The stock has been particularly strong since May 5th, when Larry Robbins of Glenview Capital announced MON as his top long idea at the Ira Sohn conference.  Larry Robbins had a stellar 2013 thanks to many top health care investments, so his selection for the conference was highly anticipated.

The rationale for his MON investment was laid out by Alex Gavrish at ValueWalk as follows:

In its recent quarterly letter to shareholders, the fund manager discussed the concept of investing in “convertible equities”. The idea is to invest in companies where you can achieve a minimum specific return, or “guarantee” a certain level of certainty as to the profitability while at the same time receiving cheap optionality on higher return “scenarios”. The additional upside optionality can come in many forms, such as a business restructuring, capital structure optimization, growth from new products and ventures, and other sources. According to Robbins, Monsanto presents just such an opportunity. Monsanto Company (NYSE:MON) is an almost monopolistic company with a wide moat in its industry – this will guarantee a reasonable base case return scenario. At the same time, you receive upside optionality, or “call options” on such areas as business growth from new products, potential optimization of capital structure as the company has excess debt capacity, and a promising “precision farming” technology which can become a major contributor to profits over the coming decade and can even become a separate business through an IPO.
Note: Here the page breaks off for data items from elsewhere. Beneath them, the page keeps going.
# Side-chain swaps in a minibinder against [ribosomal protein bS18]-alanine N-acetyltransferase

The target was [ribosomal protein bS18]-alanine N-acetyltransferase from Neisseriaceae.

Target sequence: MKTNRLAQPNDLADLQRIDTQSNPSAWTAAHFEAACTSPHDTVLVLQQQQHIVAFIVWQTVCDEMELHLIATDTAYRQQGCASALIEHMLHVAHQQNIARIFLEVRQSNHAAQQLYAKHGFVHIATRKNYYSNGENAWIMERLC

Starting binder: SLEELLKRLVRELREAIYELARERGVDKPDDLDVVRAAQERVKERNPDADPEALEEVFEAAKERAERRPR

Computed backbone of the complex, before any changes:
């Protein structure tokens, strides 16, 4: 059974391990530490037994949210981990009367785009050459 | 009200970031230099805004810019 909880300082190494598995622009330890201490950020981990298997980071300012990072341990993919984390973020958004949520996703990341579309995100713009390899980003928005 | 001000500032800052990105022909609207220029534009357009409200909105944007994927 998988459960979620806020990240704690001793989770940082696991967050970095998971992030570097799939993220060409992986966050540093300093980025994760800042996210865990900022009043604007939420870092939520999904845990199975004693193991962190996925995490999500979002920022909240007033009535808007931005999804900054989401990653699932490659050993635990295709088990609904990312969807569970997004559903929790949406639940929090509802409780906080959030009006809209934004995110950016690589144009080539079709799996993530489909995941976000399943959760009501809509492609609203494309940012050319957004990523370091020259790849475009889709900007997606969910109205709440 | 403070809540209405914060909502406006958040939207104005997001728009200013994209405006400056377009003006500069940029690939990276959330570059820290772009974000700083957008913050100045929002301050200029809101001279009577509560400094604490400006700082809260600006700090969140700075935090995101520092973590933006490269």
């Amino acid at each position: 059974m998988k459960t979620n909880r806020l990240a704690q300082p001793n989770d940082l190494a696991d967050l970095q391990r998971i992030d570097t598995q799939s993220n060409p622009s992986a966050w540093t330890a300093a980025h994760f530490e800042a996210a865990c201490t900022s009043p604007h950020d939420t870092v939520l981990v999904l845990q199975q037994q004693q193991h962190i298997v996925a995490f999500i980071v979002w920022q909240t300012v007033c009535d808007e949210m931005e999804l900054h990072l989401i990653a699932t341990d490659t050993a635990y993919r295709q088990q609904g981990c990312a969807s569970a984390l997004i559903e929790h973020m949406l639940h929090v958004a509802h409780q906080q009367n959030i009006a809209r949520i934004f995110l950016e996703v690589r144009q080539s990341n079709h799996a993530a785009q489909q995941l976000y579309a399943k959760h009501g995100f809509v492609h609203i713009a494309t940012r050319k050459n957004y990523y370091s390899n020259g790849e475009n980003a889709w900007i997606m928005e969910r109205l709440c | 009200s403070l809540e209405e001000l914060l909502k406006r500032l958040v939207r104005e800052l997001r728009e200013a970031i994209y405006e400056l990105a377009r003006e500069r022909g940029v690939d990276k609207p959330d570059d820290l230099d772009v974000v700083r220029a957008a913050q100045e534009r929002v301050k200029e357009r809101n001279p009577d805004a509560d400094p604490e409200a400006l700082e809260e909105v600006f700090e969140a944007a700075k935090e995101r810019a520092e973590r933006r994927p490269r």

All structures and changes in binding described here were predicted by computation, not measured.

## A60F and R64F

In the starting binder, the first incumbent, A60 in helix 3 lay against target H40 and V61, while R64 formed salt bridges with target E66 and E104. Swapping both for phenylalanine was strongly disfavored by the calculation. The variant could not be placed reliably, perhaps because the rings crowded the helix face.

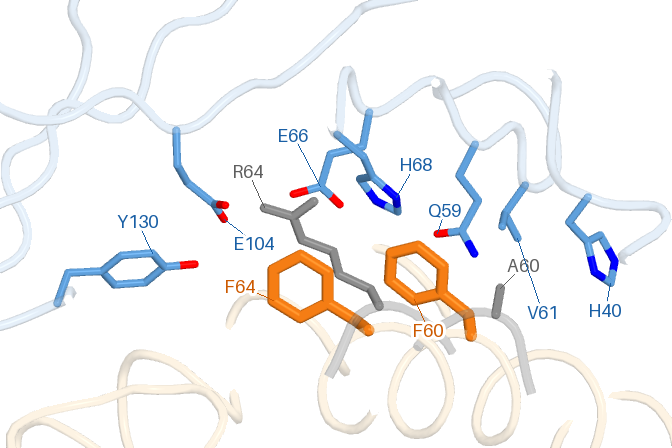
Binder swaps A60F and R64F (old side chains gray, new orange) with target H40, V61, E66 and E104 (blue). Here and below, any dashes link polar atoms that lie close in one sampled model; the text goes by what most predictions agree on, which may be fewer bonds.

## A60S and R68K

Monsanto has grown earnings 10-30% in every year since 2011, and has grown sales 5-20% on an annual basis in that period as well.  Similar growth is expected over the next few years, and the stock is valued at around a 24x P/E multiple, reasonable given the growth.  The stabilization of the business is encouraging after a rapid growth period between 2006 and 2008 (which saw the stock go from $45 to $145) which was driven by a huge boom in agriculture and crop prices.

Today’s breakout is an encouraging technical sign for the bulls.  The fundamental story makes sense to us here. We’ll keep this stock on our watch list and see how it handles the breakout in the weeks to come, with a possible trade in the future if it retests the breakout in a healthy fashion.